YOUR OBJECTIVE - When you copy from the entries that follow, take only the lines from the one with "Tutor: It is predicted to bind far worse." down to the one with "Tutor: Predicted binding is reduced. Tyrosine", keeping both ends and dropping every picture.

SOURCE MATERIAL -

• • • • •

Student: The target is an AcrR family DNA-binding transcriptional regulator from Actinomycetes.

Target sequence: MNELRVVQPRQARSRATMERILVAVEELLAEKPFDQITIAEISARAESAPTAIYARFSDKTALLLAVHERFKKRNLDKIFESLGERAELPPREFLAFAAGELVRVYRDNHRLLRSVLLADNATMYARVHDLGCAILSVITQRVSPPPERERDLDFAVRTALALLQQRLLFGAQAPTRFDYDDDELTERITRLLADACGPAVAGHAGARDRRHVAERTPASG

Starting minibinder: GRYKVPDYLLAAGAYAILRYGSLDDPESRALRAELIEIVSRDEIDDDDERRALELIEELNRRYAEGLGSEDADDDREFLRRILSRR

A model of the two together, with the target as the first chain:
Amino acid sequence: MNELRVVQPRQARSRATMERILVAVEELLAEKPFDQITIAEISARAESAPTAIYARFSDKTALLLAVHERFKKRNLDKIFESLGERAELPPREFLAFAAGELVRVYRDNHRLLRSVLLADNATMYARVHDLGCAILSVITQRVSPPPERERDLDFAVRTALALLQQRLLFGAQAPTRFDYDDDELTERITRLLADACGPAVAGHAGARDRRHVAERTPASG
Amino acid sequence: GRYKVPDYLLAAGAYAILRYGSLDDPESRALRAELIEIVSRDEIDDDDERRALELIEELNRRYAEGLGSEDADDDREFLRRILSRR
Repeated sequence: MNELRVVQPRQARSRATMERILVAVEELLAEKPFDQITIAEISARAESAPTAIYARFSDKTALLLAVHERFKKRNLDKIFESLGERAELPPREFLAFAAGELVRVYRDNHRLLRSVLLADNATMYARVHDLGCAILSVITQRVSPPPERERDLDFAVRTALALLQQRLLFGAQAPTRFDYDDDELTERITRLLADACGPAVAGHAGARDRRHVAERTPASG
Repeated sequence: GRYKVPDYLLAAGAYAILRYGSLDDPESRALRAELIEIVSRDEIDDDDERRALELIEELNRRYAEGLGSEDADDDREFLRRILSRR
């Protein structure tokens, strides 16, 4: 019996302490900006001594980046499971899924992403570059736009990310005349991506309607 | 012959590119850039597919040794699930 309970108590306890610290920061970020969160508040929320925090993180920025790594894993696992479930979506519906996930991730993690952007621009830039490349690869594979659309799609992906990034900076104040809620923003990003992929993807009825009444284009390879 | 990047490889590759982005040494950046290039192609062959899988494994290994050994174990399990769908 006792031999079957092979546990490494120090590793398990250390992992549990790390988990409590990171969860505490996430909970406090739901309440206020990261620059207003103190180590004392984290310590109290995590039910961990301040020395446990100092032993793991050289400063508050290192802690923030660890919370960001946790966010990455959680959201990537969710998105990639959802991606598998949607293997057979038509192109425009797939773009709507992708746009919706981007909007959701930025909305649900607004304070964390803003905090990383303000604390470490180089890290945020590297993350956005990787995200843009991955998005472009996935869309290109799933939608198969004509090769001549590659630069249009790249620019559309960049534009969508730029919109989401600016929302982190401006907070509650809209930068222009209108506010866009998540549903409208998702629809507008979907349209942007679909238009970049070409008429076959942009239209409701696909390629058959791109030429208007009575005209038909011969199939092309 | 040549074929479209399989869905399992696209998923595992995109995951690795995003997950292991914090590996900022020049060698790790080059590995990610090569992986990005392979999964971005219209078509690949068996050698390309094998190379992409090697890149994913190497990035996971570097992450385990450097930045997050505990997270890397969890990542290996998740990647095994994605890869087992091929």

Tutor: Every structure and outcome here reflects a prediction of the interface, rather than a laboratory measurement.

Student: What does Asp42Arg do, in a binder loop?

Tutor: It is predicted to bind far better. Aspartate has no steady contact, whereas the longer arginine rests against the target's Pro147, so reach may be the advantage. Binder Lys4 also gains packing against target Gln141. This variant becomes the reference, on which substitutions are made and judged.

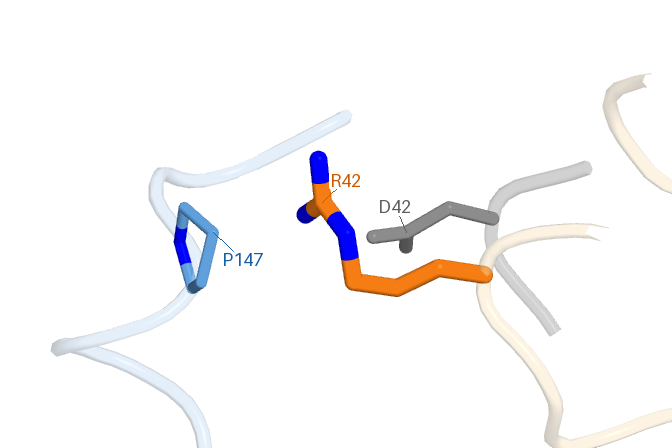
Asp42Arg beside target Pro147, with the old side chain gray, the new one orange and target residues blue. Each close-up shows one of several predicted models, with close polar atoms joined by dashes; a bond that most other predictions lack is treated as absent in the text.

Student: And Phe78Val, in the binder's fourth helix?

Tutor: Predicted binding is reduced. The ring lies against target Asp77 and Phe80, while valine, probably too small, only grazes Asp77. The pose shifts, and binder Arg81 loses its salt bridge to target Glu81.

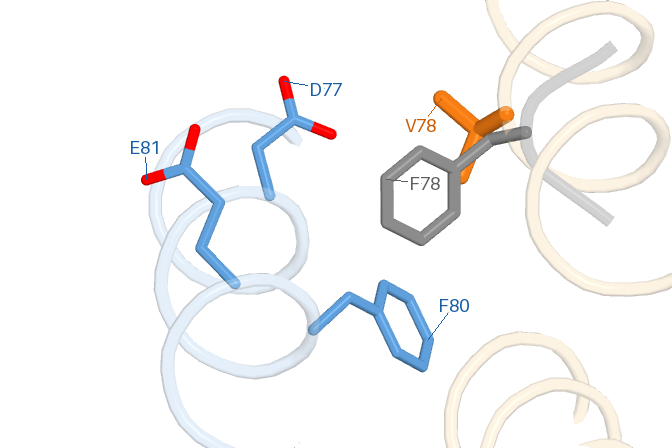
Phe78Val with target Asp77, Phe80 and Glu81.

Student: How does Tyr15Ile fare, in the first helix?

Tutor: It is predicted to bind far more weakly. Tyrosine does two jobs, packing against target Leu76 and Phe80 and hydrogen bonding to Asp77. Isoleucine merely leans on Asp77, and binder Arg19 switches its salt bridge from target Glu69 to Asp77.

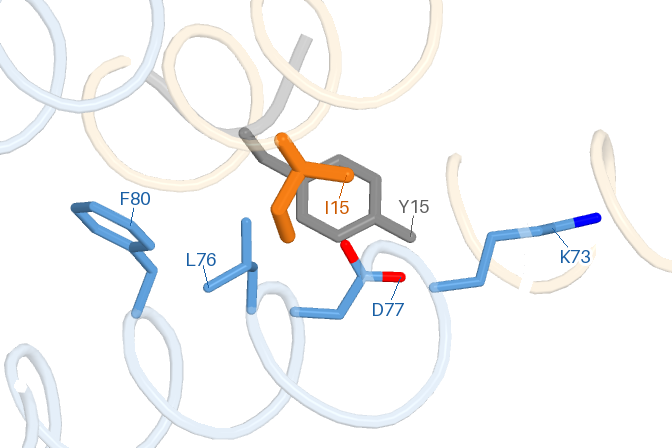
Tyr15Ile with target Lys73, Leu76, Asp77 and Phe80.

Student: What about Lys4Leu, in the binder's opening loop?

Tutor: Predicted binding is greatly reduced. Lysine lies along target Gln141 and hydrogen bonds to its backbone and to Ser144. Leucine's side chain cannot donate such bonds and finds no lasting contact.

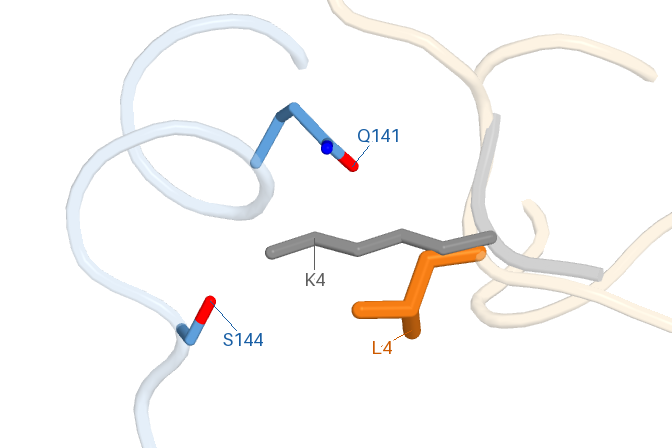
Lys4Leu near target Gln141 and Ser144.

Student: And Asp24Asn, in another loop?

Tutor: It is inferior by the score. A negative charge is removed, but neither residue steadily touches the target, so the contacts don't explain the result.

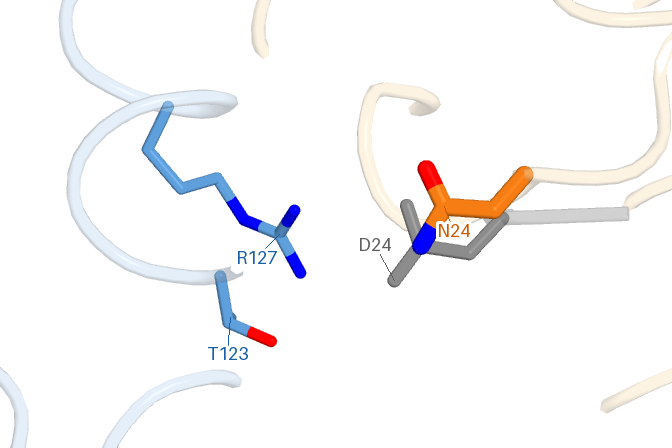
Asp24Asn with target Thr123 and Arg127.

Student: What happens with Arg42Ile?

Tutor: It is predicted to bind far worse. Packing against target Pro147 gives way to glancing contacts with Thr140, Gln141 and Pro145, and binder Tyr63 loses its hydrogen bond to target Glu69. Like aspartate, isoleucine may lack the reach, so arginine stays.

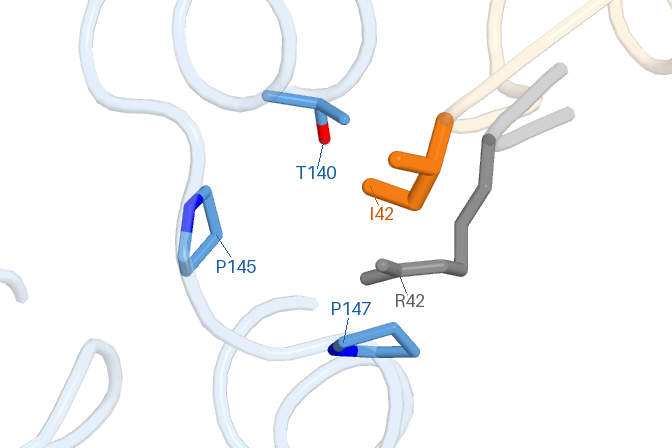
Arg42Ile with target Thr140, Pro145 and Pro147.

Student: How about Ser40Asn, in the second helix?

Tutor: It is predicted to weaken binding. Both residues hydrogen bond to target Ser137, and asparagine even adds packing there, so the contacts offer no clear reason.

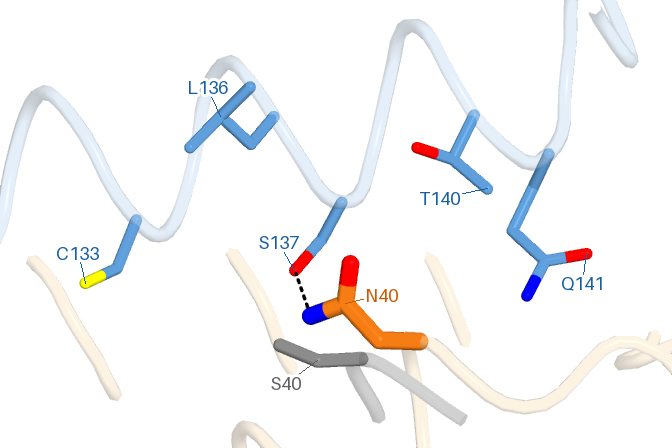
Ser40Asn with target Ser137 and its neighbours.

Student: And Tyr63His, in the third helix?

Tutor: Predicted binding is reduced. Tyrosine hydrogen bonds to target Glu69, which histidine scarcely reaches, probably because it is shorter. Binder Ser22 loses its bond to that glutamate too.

• • • • •

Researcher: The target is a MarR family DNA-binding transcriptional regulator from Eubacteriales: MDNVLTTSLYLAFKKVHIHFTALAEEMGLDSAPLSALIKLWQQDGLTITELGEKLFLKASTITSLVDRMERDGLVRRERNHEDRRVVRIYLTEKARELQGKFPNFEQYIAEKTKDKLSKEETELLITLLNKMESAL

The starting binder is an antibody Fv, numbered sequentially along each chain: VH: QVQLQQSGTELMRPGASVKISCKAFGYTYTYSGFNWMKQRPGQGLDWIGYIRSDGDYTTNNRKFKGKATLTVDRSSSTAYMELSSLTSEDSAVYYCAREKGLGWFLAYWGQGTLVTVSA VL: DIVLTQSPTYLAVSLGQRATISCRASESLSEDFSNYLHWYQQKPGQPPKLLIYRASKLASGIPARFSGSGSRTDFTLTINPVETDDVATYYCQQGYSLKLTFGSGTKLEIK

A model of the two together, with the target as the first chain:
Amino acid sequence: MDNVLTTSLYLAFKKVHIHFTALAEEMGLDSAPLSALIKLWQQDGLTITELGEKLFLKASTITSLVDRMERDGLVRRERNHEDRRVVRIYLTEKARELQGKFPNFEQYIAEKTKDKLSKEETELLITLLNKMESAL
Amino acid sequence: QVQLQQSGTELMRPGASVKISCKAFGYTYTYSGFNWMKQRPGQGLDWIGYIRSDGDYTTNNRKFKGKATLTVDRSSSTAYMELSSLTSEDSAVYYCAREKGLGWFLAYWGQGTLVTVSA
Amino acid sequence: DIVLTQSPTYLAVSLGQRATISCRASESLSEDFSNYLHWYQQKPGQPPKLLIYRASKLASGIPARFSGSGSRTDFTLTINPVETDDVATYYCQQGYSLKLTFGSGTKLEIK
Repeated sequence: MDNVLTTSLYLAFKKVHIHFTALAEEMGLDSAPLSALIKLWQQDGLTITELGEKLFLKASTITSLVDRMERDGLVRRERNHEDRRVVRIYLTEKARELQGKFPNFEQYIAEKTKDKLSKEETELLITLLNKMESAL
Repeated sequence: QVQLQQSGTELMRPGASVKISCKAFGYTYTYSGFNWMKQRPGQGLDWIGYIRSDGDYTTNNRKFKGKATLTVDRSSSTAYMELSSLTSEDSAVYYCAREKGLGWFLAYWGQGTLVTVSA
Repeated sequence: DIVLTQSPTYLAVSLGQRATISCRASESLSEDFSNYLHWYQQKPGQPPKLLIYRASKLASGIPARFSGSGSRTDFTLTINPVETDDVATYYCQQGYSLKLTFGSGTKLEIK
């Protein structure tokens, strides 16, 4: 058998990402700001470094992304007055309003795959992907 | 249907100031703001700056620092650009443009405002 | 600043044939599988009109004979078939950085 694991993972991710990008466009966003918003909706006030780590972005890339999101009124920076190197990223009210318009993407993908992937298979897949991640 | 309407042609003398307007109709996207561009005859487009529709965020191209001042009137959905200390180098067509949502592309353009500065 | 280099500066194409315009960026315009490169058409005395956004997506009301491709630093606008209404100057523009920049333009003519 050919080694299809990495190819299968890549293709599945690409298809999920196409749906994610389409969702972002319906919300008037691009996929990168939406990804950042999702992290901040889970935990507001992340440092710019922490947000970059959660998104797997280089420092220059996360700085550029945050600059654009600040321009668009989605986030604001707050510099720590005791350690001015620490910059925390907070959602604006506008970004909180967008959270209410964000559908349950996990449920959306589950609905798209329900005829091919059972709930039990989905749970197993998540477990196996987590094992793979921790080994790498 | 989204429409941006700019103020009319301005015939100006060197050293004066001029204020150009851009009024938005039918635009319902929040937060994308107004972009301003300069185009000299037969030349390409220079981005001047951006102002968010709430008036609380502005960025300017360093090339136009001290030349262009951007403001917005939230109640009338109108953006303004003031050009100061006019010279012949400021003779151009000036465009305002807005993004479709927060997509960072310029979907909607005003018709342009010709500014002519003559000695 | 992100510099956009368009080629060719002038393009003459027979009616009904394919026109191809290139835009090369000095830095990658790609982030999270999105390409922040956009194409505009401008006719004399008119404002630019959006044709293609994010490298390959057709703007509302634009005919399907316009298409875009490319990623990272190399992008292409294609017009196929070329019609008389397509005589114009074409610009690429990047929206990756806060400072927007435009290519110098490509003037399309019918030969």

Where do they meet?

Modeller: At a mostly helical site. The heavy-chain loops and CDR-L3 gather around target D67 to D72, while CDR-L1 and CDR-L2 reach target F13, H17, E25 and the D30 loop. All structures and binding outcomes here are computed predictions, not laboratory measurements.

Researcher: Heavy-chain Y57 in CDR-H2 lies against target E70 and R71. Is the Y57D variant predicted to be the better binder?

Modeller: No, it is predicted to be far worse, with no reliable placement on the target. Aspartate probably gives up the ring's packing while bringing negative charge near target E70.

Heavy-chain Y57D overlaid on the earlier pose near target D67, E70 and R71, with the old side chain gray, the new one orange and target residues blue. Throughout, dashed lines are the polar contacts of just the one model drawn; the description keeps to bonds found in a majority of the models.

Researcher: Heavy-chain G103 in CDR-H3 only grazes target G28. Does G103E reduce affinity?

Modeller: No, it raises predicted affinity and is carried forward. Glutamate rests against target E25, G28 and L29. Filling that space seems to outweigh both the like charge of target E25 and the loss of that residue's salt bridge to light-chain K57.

• • • • •

EXERCISE SOLUTION -
Tutor: It is predicted to bind far worse. Packing against target Pro147 gives way to glancing contacts with Thr140, Gln141 and Pro145, and binder Tyr63 loses its hydrogen bond to target Glu69. Like aspartate, isoleucine may lack the reach, so arginine stays.

Arg42Ile with target Thr140, Pro145 and Pro147.

Student: How about Ser40Asn, in the second helix?

Tutor: It is predicted to weaken binding. Both residues hydrogen bond to target Ser137, and asparagine even adds packing there, so the contacts offer no clear reason.

Ser40Asn with target Ser137 and its neighbours.

Student: And Tyr63His, in the third helix?

Tutor: Predicted binding is reduced. Tyrosine hydrogen bonds to target Glu69, which histidine scarcely reaches, probably because it is shorter. Binder Ser22 loses its bond to that glutamate too.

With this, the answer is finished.